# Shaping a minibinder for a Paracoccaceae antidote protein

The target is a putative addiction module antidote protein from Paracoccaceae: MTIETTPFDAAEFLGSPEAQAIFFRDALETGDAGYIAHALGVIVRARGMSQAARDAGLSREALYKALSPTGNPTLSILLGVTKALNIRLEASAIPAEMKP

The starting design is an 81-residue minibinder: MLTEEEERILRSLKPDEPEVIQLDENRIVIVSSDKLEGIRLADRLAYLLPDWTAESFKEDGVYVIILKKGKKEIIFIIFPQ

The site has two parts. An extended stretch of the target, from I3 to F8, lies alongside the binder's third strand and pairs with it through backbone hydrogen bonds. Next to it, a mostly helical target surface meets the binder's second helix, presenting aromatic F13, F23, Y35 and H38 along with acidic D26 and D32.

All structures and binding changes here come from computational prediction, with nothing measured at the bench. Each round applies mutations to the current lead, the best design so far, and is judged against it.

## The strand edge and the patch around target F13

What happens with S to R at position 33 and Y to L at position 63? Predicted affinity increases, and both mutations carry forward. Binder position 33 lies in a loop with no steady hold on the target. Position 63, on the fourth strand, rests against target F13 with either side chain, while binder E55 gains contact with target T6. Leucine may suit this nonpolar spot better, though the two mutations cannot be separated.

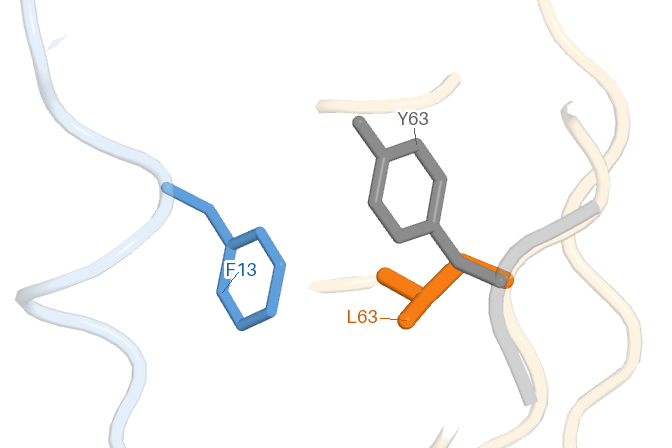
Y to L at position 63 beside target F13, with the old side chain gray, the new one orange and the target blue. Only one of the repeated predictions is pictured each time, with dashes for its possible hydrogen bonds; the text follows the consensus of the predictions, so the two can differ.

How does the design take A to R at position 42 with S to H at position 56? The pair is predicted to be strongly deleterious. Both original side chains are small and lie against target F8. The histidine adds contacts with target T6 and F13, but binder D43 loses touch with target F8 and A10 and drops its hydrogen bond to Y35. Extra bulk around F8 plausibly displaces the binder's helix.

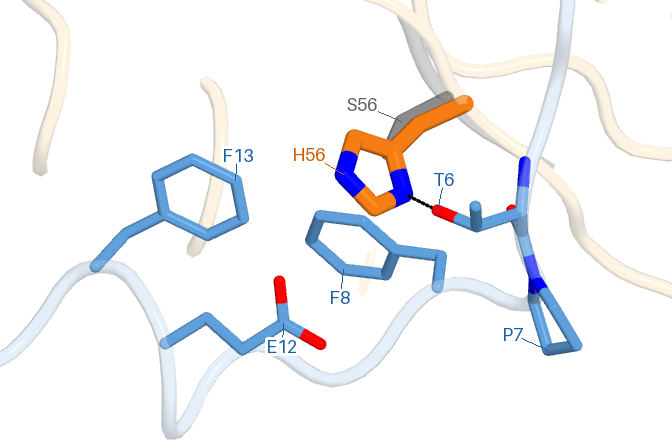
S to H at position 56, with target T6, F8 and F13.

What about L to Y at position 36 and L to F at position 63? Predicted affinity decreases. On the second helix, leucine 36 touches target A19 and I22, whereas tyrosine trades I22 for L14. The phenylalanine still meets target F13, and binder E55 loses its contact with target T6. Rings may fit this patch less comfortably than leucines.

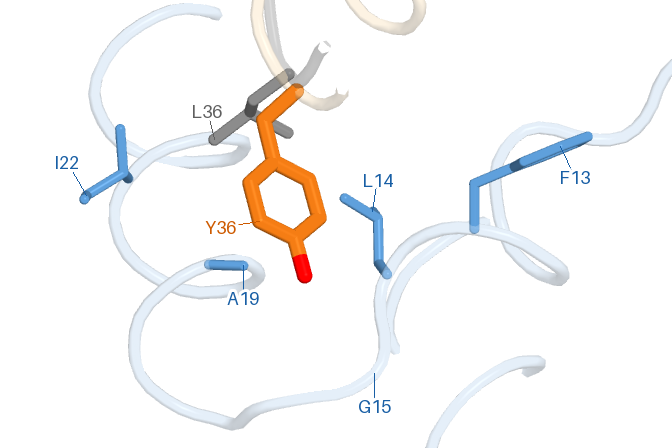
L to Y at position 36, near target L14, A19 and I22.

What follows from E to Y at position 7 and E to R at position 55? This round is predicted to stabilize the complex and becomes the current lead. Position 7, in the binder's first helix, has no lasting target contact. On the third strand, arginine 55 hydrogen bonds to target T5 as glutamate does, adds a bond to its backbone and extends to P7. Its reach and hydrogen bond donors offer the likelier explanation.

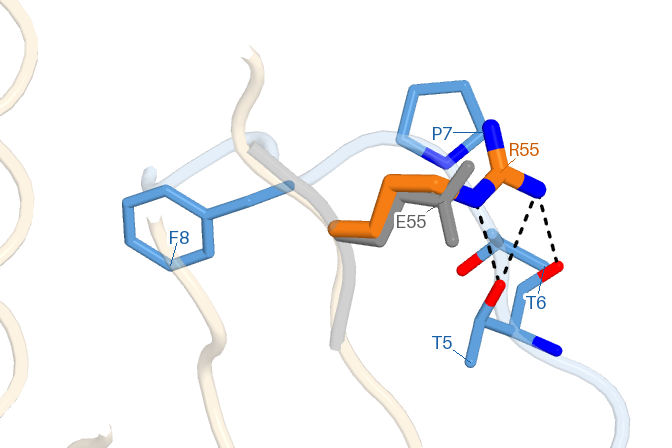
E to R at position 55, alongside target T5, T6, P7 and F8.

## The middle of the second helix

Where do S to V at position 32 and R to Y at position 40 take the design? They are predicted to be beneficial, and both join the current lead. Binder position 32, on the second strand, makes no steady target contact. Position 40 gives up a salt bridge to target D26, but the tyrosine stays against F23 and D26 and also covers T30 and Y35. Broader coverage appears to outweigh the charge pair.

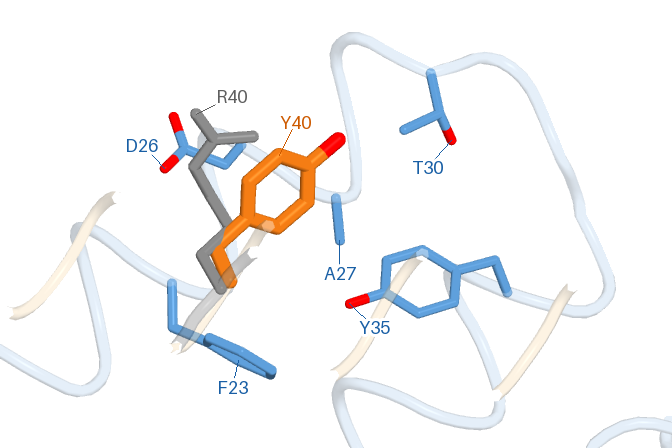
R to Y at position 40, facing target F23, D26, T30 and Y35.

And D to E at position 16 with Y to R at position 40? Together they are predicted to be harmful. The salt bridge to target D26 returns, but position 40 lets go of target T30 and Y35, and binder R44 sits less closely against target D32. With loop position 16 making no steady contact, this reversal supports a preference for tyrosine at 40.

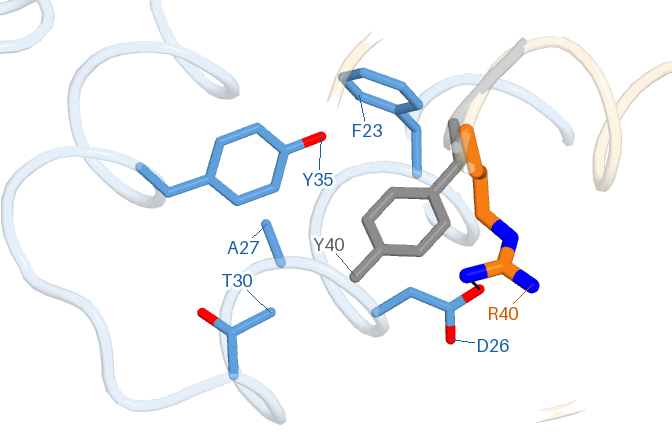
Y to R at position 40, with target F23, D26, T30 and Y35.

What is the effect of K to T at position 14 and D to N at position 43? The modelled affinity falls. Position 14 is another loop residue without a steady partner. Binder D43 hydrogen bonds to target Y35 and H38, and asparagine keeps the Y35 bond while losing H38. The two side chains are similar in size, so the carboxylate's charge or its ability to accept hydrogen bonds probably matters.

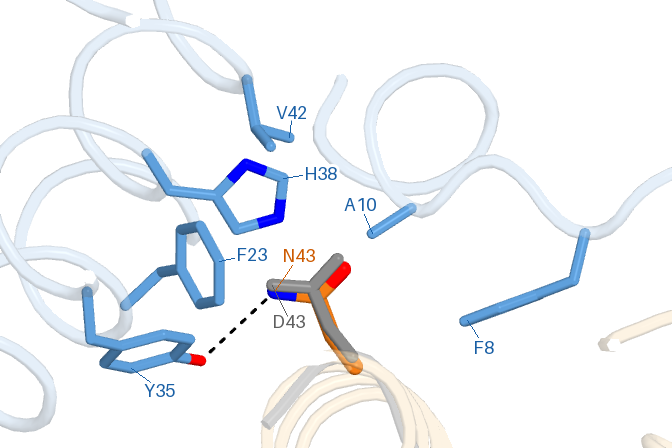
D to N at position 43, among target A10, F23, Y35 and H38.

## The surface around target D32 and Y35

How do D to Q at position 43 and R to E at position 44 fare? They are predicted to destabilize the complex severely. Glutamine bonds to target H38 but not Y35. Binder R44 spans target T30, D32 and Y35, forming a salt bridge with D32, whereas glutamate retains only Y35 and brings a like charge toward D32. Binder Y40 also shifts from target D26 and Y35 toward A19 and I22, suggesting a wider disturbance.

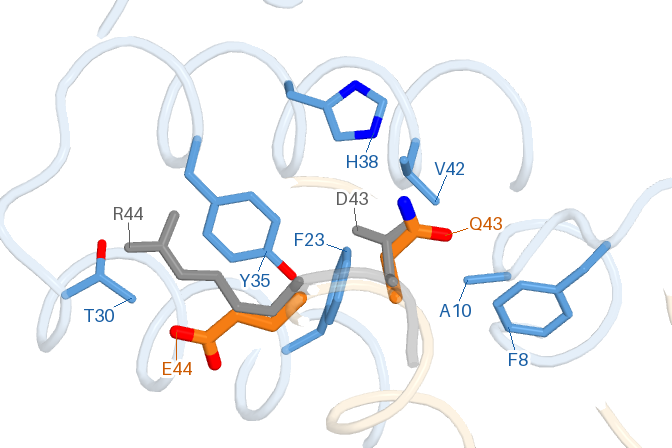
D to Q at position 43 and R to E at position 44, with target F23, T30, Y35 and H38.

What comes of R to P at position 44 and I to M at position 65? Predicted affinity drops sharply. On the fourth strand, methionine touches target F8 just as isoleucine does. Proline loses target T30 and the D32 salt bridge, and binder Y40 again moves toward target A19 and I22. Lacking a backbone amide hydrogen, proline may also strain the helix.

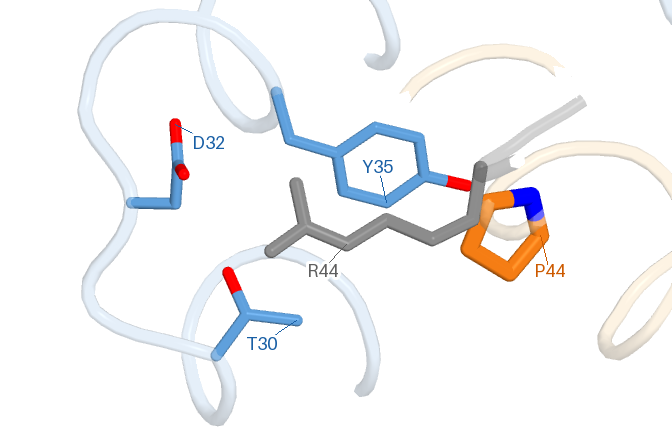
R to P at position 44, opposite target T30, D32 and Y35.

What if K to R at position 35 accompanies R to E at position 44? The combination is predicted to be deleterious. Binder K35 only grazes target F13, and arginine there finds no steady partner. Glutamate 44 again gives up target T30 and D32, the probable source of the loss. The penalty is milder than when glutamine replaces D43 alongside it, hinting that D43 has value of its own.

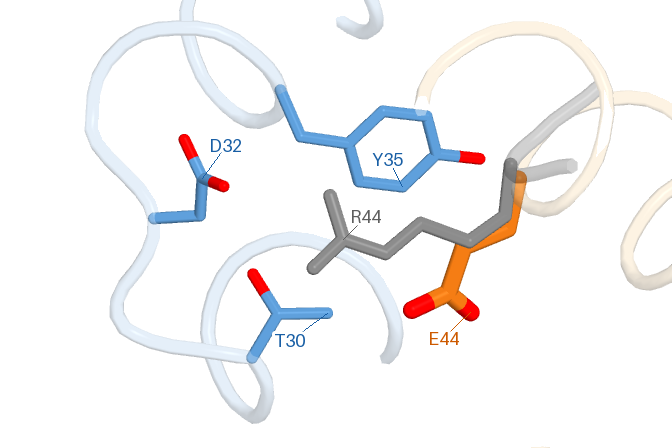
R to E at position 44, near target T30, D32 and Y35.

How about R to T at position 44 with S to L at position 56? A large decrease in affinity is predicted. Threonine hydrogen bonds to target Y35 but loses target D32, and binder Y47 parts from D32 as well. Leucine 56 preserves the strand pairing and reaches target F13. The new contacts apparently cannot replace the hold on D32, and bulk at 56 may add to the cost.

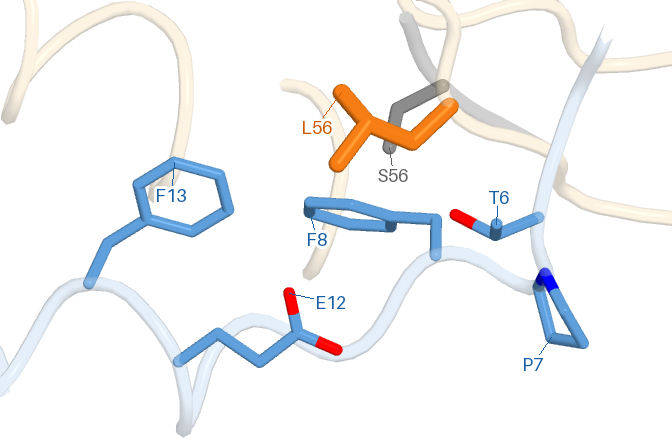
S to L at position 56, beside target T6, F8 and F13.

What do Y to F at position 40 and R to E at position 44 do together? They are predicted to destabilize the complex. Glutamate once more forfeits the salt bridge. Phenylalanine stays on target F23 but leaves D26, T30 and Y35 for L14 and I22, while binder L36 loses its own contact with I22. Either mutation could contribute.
-*-*-
** EXERCISE DETAILS **
Only the lines above from the one with "Y to R at position 40, with" to the one with "R to E at position 44, near" should be printed, both included and exactly as written; no picture belongs in the copy.

** RESPONSE AREA **
Y to R at position 40, with target F23, D26, T30 and Y35.

What is the effect of K to T at position 14 and D to N at position 43? The modelled affinity falls. Position 14 is another loop residue without a steady partner. Binder D43 hydrogen bonds to target Y35 and H38, and asparagine keeps the Y35 bond while losing H38. The two side chains are similar in size, so the carboxylate's charge or its ability to accept hydrogen bonds probably matters.

D to N at position 43, among target A10, F23, Y35 and H38.

## The surface around target D32 and Y35

How do D to Q at position 43 and R to E at position 44 fare? They are predicted to destabilize the complex severely. Glutamine bonds to target H38 but not Y35. Binder R44 spans target T30, D32 and Y35, forming a salt bridge with D32, whereas glutamate retains only Y35 and brings a like charge toward D32. Binder Y40 also shifts from target D26 and Y35 toward A19 and I22, suggesting a wider disturbance.

D to Q at position 43 and R to E at position 44, with target F23, T30, Y35 and H38.

What comes of R to P at position 44 and I to M at position 65? Predicted affinity drops sharply. On the fourth strand, methionine touches target F8 just as isoleucine does. Proline loses target T30 and the D32 salt bridge, and binder Y40 again moves toward target A19 and I22. Lacking a backbone amide hydrogen, proline may also strain the helix.

R to P at position 44, opposite target T30, D32 and Y35.

What if K to R at position 35 accompanies R to E at position 44? The combination is predicted to be deleterious. Binder K35 only grazes target F13, and arginine there finds no steady partner. Glutamate 44 again gives up target T30 and D32, the probable source of the loss. The penalty is milder than when glutamine replaces D43 alongside it, hinting that D43 has value of its own.

R to E at position 44, near target T30, D32 and Y35.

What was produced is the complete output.